Tax to support disease treatment

The solidarity tax on airplane tickets (Taxe de solidarité sur les billets d'avion, also known as Chirac Tax) is a surcharge on the civil aviation tax which is destined to finance Unitaid. This tax was initially proposed by Presidents Jacques Chirac of France and Luiz Inácio Lula da Silva of Brazil. It was initially adopted by five founding countries (France, Brazil, United Kingdom, Norway and Chile) during a conference in Paris on September 14, 2005. Nine countries actually implemented this tax: Cameroon, Chile, Congo, France, Madagascar, Mali, Mauritius, Niger and the Republic of Korea. Norway also contributes through its tax on emissions.

==History==
The tax was first proposed by French president Jacques Chirac and his Brazilian counterpart Luiz Inácio Lula da Silva. It was later adopted by five countries at the Ministerial conference on innovative development finance held in Paris in February 2005.

On 19 October 2019, the National Assembly adopted the first draft of the 2020 Budget which contained a provision instituting an additional contribution on air travel starting on 1 January 2020. This additional contribution is expected to yield in yearly revenues which will be attributed to the AFITF to fund public transport projects.

==Details==
The tax is applied selectively depending on the final destination. Transit passengers are exempt under the following conditions;
- The arrival and departure are from the same airport
- Maximum of 24 hours between arrival and departure
- The final destination is not the same as the airport of origin

The tax depends on the destination, either European Economic Area or outside EEA.

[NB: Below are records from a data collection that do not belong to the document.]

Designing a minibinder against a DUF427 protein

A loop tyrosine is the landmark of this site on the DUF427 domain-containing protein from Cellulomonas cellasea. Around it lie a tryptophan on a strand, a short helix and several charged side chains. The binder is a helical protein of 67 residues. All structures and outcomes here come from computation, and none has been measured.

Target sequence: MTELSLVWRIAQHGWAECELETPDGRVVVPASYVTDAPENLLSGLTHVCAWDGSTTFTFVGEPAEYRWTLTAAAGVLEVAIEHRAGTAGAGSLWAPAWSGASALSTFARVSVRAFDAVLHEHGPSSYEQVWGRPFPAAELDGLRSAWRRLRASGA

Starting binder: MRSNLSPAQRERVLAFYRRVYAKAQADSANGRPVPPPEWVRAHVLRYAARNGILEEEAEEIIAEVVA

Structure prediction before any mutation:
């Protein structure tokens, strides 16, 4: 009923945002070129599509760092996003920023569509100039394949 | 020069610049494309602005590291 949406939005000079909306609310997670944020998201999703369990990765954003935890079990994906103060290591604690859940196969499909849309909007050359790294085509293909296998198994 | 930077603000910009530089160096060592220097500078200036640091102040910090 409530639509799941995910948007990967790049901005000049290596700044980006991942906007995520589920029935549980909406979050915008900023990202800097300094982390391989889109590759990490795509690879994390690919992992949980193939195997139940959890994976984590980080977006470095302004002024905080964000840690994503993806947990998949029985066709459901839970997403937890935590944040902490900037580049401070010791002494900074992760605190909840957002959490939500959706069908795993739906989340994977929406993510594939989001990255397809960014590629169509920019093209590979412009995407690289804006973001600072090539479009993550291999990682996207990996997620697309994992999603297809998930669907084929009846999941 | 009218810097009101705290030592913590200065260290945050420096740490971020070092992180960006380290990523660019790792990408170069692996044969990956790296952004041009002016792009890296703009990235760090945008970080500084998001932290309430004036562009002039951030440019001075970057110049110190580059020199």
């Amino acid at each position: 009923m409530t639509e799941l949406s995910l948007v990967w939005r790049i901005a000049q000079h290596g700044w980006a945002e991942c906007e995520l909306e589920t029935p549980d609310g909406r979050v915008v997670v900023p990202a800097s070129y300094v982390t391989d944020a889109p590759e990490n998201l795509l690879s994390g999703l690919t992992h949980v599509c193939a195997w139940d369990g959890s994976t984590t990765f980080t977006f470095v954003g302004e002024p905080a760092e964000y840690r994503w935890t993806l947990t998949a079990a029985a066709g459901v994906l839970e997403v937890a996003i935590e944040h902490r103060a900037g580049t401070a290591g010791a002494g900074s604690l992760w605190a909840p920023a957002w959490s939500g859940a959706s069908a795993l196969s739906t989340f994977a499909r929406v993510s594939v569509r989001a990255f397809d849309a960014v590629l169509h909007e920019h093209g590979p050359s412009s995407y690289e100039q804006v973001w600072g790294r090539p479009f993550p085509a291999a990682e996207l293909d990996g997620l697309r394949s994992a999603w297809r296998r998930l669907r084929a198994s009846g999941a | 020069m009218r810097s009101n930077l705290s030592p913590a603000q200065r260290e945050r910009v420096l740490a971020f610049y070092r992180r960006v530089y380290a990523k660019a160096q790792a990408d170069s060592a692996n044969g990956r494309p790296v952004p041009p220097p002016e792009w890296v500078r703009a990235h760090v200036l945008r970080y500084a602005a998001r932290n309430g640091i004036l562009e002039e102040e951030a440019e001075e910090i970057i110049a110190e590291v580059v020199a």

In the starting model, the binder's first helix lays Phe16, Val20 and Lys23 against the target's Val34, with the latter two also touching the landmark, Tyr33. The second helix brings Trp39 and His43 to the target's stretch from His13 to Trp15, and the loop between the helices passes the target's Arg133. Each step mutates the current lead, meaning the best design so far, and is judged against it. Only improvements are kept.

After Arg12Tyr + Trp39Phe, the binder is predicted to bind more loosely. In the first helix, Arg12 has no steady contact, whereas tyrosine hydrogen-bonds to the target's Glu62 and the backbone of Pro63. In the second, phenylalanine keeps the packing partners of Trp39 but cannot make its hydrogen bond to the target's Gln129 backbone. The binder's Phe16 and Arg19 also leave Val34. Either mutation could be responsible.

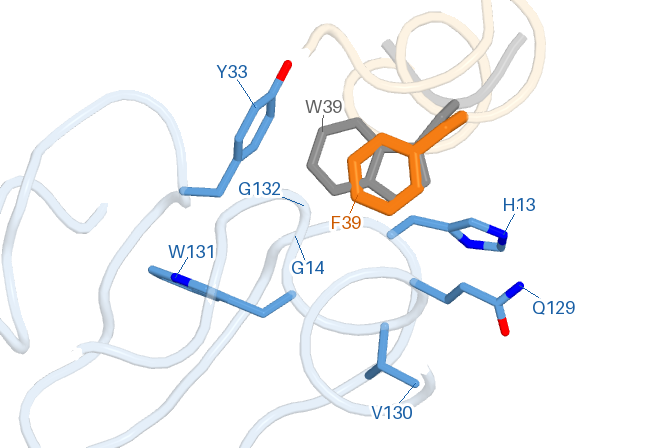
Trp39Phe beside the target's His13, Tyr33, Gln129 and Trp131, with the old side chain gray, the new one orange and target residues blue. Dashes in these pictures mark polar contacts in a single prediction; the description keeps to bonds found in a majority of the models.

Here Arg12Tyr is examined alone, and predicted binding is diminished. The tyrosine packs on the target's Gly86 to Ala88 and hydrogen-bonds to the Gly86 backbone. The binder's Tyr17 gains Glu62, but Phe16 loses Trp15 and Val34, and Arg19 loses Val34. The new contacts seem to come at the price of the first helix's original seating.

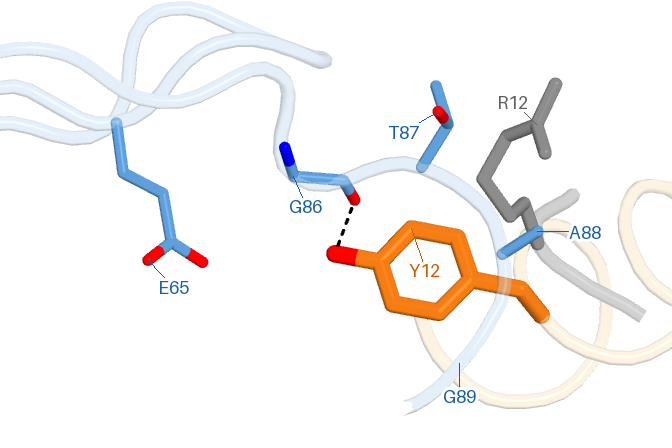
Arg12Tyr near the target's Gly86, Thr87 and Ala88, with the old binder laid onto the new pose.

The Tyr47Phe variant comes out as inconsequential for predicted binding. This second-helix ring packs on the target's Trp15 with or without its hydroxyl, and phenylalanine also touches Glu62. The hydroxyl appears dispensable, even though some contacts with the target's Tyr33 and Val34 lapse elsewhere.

Solidarity tax on airplane tickets amounts since its inception
| Starting on | Destination within EEA or Switzerland |  | Destination outside EEA |  | Reference |
| Economy Class | Business or First Class | Economy Class | Business or First Class |
| 1 July 2006 | €1 | €10 | €4 | €40 |  |
| 1 April 2014 | €1.13 | €11.27 | €4.51 | €45.07 |  |
| 1 January 2020 | €2.63 | €20.27 | €7.51 | €63.07 | - |

From March 1, 2025, in application of article 30 of the finance law for 2025, the amounts of the solidarity rates for the tax on air passenger transport are the following:
| Starting on | FINALE DESTINATION | SERVICE CATEGORY | Fee (€) |
| 1 March 2025 | European or similar destination | Normal | €7.40 |
| With additional services | €30 |
| Business aircraft with turboprop | €210 |
| Business aircraft with turbojet | €420 |
| Intermediate destination | Normal | €15 |
| With additional services | €80 |
| Business aircraft with turboprop | €675 |
| Business aircraft with turbojet | €1015 |
| Distant destination | Normal | €40 |
| With additional services | €120 |
| Business aircraft with turboprop | €1025 |
| Business aircraft with turbojet | €2100 |

The tax raises approximately 160 million per year and since its introduction has raised over 1 billion.